Items listed in a dataset ::
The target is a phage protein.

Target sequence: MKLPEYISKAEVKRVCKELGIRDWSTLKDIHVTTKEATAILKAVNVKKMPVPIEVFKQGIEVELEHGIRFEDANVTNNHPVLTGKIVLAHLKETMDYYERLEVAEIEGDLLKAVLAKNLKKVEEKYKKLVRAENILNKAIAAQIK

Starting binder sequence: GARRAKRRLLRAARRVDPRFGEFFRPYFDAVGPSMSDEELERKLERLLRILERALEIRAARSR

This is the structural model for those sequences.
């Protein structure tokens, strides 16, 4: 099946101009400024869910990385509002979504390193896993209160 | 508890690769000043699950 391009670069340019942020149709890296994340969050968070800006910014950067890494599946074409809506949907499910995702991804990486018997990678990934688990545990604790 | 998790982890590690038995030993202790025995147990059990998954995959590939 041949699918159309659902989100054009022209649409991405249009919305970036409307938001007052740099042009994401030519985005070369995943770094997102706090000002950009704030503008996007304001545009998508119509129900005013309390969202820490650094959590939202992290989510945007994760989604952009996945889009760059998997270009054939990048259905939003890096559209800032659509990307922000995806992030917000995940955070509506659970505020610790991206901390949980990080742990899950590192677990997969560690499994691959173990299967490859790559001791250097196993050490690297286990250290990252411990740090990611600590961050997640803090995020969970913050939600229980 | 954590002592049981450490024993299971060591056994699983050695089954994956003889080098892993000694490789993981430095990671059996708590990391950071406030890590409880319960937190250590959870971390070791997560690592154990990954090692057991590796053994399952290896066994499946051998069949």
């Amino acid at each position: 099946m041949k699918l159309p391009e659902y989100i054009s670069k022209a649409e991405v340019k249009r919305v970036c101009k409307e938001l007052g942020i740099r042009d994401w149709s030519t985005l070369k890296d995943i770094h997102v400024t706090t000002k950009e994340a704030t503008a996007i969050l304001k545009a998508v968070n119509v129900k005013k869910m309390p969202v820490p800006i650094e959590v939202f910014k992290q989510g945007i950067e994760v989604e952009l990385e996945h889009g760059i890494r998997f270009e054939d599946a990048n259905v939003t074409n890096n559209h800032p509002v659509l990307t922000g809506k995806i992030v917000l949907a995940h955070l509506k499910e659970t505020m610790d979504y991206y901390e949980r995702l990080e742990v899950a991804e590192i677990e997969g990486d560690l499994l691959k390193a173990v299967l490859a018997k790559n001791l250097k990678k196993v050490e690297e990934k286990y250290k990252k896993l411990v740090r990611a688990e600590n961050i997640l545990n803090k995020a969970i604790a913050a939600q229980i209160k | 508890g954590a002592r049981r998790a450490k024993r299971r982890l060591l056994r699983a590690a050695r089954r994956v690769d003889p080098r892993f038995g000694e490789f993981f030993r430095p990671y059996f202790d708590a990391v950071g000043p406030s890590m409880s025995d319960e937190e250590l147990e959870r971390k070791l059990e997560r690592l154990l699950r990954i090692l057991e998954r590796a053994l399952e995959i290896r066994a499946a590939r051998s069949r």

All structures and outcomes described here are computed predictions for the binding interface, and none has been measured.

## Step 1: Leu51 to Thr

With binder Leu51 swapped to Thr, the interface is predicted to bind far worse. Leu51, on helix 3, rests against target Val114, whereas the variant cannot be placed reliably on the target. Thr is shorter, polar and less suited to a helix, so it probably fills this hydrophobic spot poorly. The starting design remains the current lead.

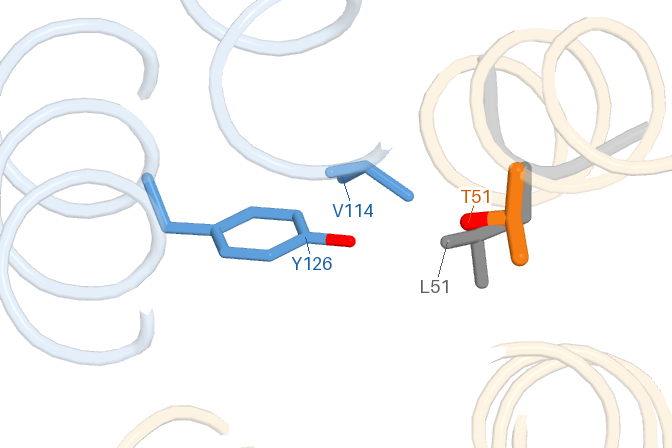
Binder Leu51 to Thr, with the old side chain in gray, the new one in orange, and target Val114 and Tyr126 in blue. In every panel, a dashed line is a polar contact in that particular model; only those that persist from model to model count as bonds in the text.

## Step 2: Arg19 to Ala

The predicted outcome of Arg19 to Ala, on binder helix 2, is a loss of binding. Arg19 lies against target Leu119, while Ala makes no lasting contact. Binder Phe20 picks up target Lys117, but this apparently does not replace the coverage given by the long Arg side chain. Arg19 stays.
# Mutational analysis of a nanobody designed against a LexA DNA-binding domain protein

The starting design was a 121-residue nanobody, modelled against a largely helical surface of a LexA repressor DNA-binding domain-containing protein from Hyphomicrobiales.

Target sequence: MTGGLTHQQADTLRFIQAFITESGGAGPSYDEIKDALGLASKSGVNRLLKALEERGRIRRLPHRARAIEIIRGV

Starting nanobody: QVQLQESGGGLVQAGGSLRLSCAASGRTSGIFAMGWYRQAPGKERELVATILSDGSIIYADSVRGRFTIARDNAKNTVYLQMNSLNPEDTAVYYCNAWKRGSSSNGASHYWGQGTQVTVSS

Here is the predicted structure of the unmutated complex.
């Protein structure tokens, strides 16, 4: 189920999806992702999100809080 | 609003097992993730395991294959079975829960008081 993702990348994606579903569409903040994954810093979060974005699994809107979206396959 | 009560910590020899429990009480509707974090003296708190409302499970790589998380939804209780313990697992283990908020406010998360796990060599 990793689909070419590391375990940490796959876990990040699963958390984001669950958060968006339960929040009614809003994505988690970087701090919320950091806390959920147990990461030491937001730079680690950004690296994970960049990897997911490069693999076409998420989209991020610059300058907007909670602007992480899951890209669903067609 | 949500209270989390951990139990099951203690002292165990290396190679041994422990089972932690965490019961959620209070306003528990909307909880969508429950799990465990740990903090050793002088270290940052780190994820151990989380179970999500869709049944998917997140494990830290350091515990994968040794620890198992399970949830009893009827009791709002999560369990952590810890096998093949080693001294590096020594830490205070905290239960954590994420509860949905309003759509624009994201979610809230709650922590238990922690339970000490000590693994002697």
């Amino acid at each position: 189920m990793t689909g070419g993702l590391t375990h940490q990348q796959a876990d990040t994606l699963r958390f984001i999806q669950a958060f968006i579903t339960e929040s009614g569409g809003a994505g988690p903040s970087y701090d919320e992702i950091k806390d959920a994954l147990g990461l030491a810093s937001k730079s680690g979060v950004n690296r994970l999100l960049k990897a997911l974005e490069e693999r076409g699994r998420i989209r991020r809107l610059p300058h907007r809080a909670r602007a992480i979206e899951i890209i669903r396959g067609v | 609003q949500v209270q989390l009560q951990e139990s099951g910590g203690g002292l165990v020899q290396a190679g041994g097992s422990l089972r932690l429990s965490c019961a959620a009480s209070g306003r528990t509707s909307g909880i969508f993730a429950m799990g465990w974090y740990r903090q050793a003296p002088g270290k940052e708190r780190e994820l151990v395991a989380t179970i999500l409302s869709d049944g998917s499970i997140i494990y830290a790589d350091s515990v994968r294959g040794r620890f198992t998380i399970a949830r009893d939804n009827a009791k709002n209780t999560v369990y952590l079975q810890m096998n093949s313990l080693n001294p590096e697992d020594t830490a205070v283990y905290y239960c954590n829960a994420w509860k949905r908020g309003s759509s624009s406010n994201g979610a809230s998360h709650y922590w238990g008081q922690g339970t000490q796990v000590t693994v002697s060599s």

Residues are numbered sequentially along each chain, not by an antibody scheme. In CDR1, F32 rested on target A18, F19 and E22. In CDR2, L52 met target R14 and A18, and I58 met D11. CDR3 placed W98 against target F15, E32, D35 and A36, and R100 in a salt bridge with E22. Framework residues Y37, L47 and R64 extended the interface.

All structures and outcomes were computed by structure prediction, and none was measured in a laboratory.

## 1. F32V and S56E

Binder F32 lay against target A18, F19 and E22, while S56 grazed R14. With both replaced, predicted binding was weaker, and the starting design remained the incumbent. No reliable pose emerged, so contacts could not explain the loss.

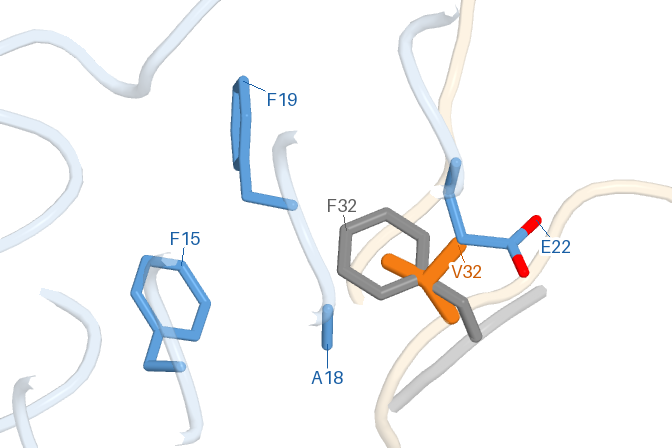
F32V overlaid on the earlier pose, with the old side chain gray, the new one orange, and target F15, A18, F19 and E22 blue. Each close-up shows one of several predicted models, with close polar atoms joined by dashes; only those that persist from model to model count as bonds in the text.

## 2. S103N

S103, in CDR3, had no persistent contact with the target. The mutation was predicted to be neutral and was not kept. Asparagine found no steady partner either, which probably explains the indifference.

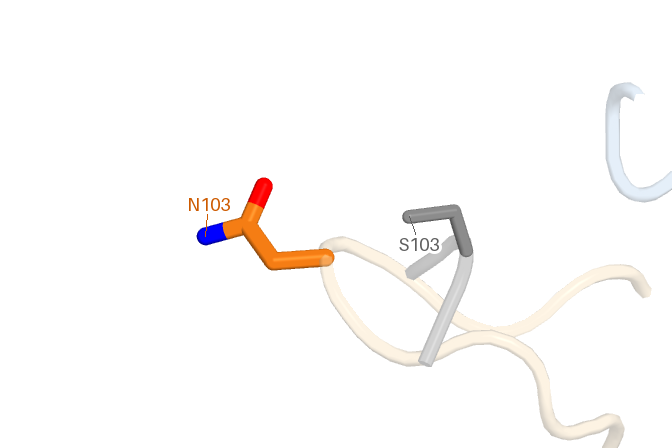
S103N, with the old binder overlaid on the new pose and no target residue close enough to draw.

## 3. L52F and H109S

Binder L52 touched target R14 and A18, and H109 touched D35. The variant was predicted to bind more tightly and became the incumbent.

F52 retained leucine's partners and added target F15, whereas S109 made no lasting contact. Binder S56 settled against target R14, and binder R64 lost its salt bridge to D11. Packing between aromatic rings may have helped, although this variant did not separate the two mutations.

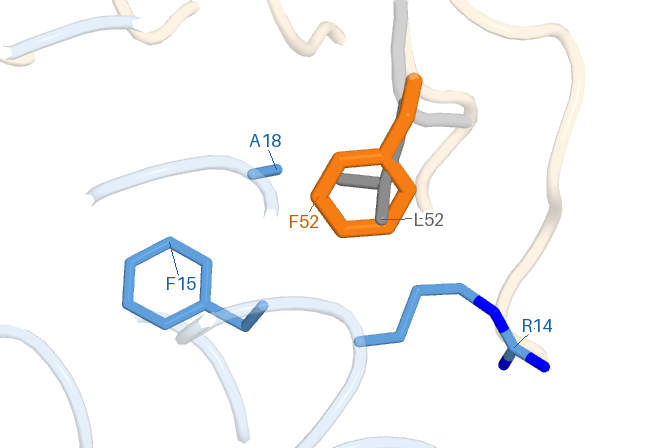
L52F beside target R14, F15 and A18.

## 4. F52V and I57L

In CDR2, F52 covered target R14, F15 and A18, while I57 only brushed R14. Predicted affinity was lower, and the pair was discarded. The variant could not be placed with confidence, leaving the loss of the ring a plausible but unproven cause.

TRY IT :: Would you please repeat only the lines above, beginning at the one that has "With binder Leu51" and stopping after the one that has "Here is the", exactly and with no pictures?

RESULT FOR THIS TASK ::
With binder Leu51 swapped to Thr, the interface is predicted to bind far worse. Leu51, on helix 3, rests against target Val114, whereas the variant cannot be placed reliably on the target. Thr is shorter, polar and less suited to a helix, so it probably fills this hydrophobic spot poorly. The starting design remains the current lead.

Binder Leu51 to Thr, with the old side chain in gray, the new one in orange, and target Val114 and Tyr126 in blue. In every panel, a dashed line is a polar contact in that particular model; only those that persist from model to model count as bonds in the text.

## Step 2: Arg19 to Ala

The predicted outcome of Arg19 to Ala, on binder helix 2, is a loss of binding. Arg19 lies against target Leu119, while Ala makes no lasting contact. Binder Phe20 picks up target Lys117, but this apparently does not replace the coverage given by the long Arg side chain. Arg19 stays.
# Mutational analysis of a nanobody designed against a LexA DNA-binding domain protein

The starting design was a 121-residue nanobody, modelled against a largely helical surface of a LexA repressor DNA-binding domain-containing protein from Hyphomicrobiales.

Target sequence: MTGGLTHQQADTLRFIQAFITESGGAGPSYDEIKDALGLASKSGVNRLLKALEERGRIRRLPHRARAIEIIRGV

Starting nanobody: QVQLQESGGGLVQAGGSLRLSCAASGRTSGIFAMGWYRQAPGKERELVATILSDGSIIYADSVRGRFTIARDNAKNTVYLQMNSLNPEDTAVYYCNAWKRGSSSNGASHYWGQGTQVTVSS

Here is the predicted structure of the unmutated complex.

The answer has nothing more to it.